■ EXERCISE DESCRIPTION:
Which lines hold the word "containing"? Copy each of them from the material.

■ TASK INPUT:

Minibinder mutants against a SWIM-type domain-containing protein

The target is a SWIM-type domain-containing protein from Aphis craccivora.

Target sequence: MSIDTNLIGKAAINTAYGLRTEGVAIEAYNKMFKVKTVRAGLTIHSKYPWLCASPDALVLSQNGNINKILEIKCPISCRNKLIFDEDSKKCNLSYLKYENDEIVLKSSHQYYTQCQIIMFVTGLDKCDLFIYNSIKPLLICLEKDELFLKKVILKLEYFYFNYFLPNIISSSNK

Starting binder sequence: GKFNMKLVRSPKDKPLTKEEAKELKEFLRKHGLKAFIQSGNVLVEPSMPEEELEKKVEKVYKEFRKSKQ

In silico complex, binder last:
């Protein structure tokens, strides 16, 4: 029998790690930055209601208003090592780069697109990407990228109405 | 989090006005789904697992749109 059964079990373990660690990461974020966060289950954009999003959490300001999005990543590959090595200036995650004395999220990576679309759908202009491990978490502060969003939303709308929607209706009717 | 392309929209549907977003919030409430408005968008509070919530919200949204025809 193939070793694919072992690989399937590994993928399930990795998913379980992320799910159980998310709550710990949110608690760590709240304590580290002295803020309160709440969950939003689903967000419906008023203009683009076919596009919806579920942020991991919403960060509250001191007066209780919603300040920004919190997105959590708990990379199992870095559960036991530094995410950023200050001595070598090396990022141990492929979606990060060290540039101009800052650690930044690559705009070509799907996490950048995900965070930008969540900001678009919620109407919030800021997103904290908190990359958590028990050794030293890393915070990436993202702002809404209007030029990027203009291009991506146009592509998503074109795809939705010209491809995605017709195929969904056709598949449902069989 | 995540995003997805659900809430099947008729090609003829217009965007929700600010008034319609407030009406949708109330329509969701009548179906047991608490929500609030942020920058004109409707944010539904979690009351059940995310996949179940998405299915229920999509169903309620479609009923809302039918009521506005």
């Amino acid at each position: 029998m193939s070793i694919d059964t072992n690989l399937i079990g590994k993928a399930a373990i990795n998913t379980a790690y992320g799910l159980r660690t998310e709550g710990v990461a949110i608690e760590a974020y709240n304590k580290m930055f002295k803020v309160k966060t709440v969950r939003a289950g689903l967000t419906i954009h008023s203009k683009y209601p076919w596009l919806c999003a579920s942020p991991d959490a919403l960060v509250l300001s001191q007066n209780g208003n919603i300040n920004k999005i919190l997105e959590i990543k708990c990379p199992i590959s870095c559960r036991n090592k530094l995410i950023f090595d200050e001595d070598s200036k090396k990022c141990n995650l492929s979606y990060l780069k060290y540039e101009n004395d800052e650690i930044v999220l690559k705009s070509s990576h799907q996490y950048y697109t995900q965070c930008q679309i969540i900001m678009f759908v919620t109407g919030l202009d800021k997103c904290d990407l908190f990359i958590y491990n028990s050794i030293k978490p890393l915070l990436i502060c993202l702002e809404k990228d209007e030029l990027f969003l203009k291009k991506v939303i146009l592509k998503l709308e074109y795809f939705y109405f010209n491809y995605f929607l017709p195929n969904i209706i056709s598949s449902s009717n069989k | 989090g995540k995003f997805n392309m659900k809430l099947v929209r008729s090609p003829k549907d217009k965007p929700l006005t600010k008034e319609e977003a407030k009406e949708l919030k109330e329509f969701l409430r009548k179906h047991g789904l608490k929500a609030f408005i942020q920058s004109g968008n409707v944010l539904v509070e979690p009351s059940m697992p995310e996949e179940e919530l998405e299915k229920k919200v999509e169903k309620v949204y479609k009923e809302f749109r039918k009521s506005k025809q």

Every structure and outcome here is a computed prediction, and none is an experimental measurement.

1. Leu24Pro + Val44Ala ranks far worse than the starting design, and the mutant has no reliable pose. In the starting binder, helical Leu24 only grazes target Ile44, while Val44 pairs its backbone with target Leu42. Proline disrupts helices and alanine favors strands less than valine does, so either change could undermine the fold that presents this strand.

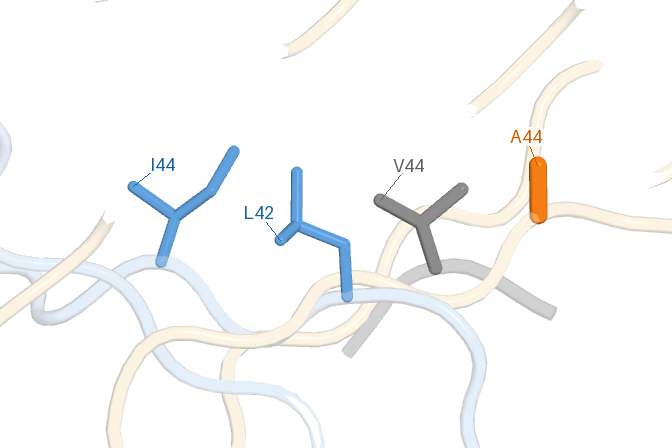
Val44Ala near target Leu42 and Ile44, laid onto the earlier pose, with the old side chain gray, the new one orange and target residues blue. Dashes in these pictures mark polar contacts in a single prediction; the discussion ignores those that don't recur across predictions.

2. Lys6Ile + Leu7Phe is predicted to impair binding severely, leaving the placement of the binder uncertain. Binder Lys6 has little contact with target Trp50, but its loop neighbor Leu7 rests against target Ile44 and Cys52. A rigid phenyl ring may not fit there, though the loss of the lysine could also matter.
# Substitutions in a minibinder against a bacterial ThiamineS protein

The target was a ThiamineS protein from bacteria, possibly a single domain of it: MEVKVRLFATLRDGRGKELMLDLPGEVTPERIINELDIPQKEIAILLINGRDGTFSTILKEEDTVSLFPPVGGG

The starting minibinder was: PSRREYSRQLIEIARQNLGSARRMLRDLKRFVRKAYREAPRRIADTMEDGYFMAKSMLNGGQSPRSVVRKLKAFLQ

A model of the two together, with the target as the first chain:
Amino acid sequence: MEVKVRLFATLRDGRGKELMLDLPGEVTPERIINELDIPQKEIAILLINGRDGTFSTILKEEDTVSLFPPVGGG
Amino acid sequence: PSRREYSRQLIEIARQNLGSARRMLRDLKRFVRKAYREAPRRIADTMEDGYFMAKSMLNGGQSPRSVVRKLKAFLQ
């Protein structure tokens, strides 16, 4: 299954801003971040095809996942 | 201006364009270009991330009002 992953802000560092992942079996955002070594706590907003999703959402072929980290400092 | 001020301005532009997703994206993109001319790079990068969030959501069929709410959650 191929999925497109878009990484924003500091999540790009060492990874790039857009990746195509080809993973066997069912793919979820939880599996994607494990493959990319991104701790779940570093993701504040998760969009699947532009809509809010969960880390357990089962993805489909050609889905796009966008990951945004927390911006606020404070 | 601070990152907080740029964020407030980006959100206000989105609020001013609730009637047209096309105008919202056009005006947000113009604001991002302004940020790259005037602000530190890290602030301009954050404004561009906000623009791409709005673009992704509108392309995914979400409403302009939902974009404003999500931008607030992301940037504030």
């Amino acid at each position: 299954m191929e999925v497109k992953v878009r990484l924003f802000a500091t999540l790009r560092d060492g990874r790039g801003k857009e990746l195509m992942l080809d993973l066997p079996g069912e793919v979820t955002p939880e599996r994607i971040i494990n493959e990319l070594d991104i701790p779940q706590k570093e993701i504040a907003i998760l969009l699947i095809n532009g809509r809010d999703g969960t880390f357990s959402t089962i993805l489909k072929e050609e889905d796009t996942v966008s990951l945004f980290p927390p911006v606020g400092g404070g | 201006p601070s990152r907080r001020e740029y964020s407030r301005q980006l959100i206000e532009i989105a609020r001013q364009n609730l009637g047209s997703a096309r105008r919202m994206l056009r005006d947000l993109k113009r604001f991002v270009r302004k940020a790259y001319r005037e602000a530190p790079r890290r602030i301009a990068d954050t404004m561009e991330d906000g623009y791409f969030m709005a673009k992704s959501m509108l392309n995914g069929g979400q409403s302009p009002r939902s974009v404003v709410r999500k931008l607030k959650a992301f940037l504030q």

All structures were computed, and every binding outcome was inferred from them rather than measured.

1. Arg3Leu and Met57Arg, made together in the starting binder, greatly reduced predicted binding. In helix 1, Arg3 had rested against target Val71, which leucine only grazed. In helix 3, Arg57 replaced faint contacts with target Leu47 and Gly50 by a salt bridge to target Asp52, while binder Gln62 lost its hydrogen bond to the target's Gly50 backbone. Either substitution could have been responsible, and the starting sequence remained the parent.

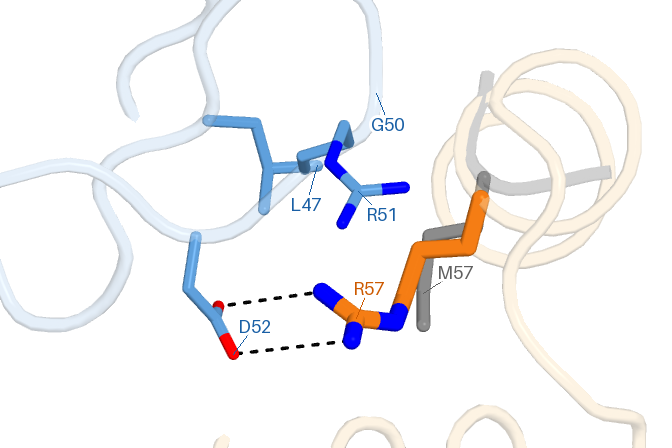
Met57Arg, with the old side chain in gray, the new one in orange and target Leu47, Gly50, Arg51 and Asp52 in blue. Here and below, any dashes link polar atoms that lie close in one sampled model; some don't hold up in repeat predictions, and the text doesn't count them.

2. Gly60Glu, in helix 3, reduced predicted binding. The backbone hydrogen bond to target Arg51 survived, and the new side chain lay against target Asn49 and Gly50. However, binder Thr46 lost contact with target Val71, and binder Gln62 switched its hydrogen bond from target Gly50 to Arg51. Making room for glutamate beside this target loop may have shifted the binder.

■ SOLUTION:
Minibinder mutants against a SWIM-type domain-containing protein
The target is a SWIM-type domain-containing protein from Aphis craccivora.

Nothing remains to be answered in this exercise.